Human cytochrome P-450, UDP-glucuronosyltransferase and sulphotransferase activities have been measured in the cell line Hep G2 following treatment of cells with 3-methylcholanthrene or phenobarbital. 3-Methylcholanthrene treatment caused a 20-30-fold increase in the O-deethylation of 7-ethoxycoumarin. The glucuronidation and sulphation of the product 7-hydroxycoumarin were increased 36 and 7 fold, respectively. In comparison, phenobarbital treatment did not increase these activities significantly. However, phenobarbital-inducible proteins were identified on "Western blots' using antibodies to a rat liver phenobarbital inducible P-450 form. The molecular masses of the proteins did not coincide with those expected for cytochromes P-450. However, characteristic of P-450 forms, the synthesis of these proteins was suppressed by 3-methylcholanthrene treatment. The Hep G2 cell line represents a potentially useful model for studying the regulation of human P-450 genes.
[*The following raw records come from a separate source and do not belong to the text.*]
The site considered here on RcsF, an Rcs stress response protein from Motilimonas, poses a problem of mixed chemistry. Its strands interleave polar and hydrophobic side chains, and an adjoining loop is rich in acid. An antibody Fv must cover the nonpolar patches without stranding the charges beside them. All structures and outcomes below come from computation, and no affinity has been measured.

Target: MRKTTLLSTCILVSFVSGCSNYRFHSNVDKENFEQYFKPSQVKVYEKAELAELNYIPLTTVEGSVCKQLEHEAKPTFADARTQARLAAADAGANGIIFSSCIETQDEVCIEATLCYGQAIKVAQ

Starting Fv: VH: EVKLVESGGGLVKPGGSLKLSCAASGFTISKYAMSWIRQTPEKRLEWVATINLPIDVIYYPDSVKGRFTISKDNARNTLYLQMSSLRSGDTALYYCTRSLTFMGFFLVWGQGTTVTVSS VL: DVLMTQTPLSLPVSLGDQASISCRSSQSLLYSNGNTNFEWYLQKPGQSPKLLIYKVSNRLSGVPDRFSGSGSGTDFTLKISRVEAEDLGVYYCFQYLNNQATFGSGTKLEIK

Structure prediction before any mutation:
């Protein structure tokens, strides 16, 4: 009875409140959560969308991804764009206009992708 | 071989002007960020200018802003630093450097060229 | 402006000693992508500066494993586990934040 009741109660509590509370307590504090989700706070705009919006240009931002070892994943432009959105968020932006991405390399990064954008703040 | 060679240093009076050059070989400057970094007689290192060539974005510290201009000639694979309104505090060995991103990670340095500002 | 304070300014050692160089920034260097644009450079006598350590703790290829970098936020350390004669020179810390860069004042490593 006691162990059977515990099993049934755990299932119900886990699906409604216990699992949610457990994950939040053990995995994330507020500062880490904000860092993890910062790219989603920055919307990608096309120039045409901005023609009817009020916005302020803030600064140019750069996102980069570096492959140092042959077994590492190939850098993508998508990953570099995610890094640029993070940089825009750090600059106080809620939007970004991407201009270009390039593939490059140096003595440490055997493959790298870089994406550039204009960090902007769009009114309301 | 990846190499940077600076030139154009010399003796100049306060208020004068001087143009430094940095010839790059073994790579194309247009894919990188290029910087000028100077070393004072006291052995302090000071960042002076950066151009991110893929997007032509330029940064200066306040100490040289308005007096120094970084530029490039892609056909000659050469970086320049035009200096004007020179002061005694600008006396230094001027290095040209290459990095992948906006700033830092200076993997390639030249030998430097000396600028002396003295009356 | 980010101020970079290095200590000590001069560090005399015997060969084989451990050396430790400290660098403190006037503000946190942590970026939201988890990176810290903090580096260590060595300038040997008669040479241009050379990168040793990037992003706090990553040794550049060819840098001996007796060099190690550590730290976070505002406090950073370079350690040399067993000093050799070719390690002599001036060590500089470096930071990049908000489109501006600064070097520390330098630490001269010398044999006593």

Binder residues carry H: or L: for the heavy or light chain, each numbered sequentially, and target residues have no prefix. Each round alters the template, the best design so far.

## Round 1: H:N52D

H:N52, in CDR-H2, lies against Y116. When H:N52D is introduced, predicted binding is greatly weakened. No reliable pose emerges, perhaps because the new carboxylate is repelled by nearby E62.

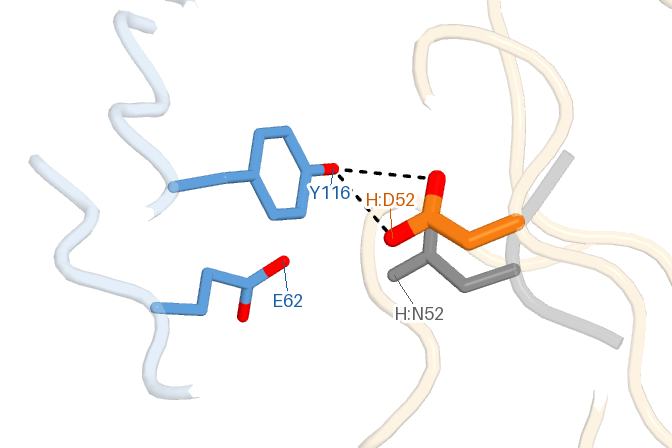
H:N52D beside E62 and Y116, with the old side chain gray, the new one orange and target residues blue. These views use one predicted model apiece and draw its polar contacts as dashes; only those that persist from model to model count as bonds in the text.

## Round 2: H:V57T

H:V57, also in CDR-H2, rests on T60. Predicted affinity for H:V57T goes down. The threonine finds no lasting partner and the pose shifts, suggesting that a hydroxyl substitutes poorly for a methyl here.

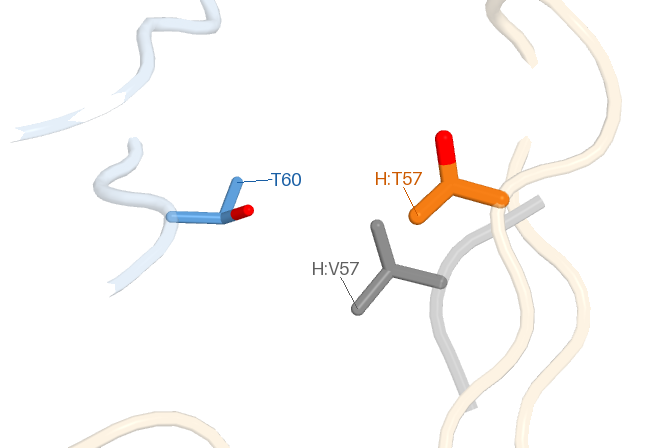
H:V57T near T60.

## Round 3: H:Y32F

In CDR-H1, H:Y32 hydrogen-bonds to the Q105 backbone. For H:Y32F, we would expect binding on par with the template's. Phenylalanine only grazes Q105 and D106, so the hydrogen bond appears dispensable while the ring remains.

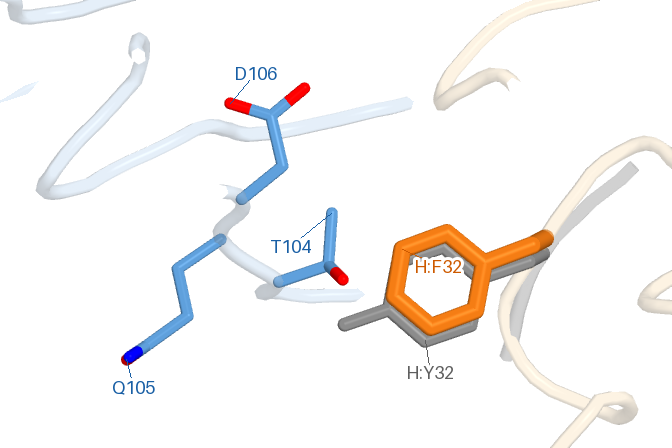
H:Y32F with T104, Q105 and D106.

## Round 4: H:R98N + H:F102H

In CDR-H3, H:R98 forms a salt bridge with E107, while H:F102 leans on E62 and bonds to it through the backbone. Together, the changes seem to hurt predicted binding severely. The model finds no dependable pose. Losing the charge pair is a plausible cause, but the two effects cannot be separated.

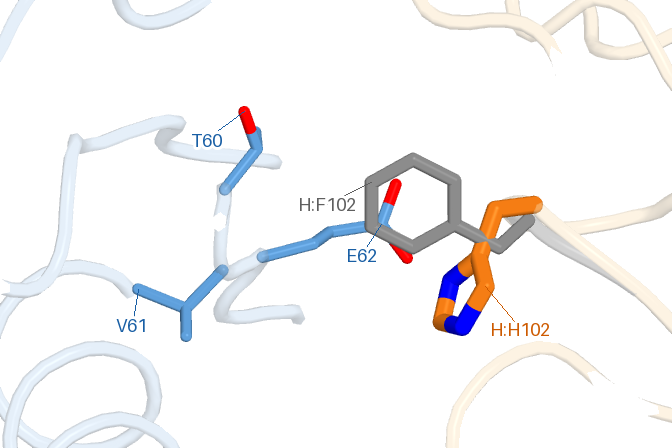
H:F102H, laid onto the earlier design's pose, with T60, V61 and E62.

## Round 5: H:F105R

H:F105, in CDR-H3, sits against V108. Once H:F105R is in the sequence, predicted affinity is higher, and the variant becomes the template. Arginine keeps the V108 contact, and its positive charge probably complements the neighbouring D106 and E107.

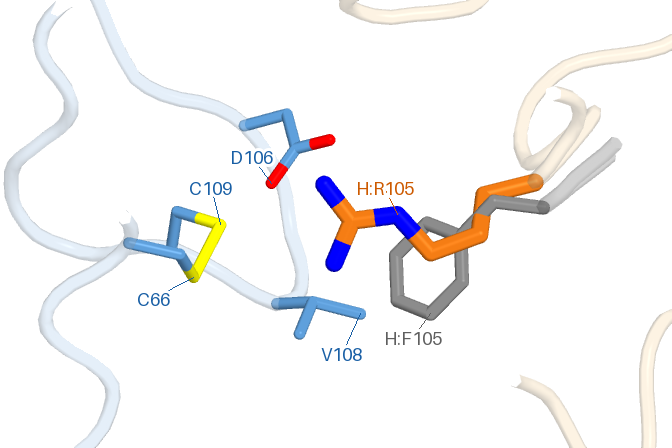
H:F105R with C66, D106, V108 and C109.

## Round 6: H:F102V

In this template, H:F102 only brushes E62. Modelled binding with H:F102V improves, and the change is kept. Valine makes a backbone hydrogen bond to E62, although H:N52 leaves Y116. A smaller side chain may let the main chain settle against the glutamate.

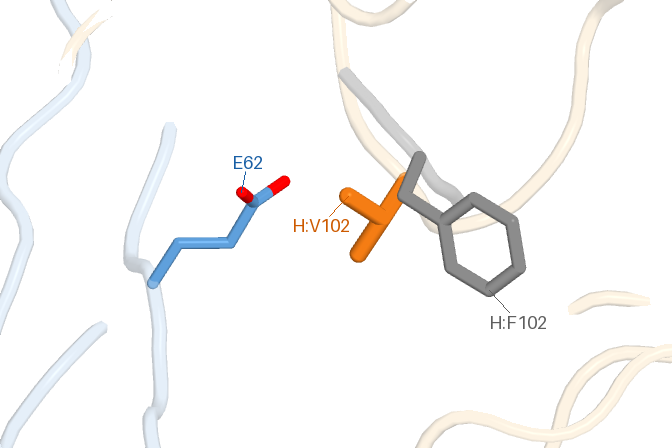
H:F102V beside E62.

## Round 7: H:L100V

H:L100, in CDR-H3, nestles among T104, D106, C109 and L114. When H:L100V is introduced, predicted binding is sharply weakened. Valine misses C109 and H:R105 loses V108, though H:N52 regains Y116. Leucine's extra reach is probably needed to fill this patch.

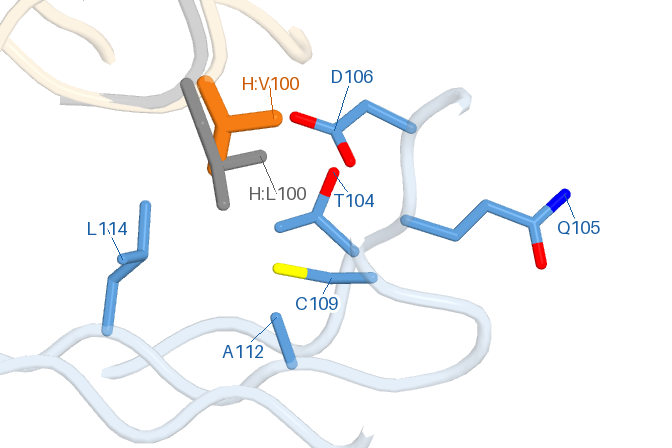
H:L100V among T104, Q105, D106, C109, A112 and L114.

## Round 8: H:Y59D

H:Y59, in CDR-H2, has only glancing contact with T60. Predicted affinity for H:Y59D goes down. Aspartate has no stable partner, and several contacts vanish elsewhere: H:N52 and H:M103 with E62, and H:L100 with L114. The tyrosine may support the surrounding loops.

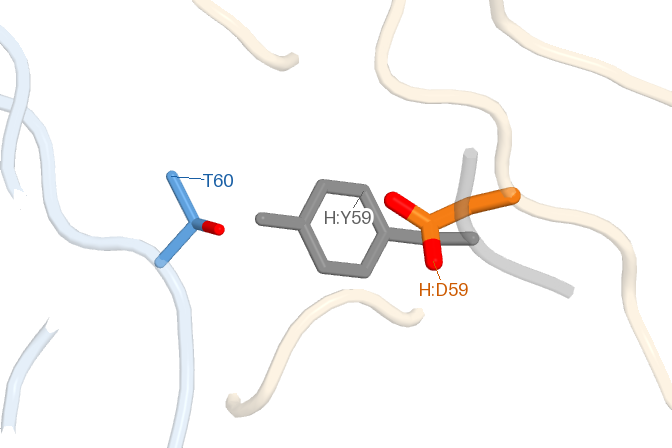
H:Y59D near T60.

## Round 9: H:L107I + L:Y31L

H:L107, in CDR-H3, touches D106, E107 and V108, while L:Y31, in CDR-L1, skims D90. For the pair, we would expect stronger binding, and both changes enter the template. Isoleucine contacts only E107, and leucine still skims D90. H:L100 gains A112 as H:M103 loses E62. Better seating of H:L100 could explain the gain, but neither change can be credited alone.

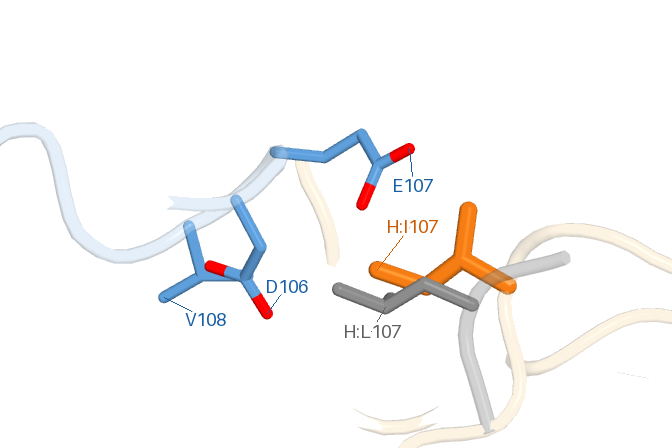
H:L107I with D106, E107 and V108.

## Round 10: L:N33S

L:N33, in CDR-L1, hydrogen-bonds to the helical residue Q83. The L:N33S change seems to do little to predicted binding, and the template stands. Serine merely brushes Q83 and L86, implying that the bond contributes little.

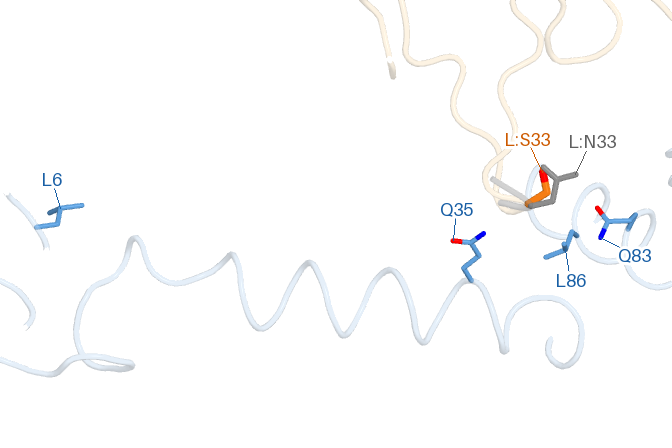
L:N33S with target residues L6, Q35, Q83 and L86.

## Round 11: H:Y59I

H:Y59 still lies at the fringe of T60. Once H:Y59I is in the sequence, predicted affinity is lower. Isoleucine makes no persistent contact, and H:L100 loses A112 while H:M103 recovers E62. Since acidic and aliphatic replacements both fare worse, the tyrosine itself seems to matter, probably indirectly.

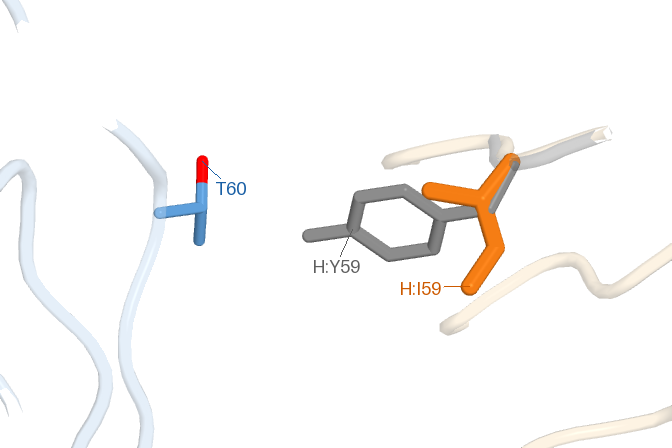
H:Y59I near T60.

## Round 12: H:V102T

在用3-甲基胆蒽或苯巴比妥处理细胞后,已在Hep G2细胞系中测定了人细胞色素P-450、UDP-葡糖醛酸基转移酶和磺基转移酶的活性。3-甲基胆蒽处理使7-乙氧基香豆素的O-脱乙基作用增加了20至30倍。产物7-羟基香豆素的葡糖醛酸化和硫酸化分别增加了36倍和7倍。相比之下,苯巴比妥处理并未显著增加这些活性。然而,使用针对大鼠肝苯巴比妥诱导型P-450形式的抗体,在“蛋白质免疫印迹”上鉴定出了苯巴比妥诱导型蛋白。这些蛋白的分子量与细胞色素P-450预期的分子量不一致。然而,作为P-450形式的特征,这些蛋白的合成受到3-甲基胆蒽处理的抑制。Hep G2细胞系是研究人P-450基因调控的一个潜在有用模型。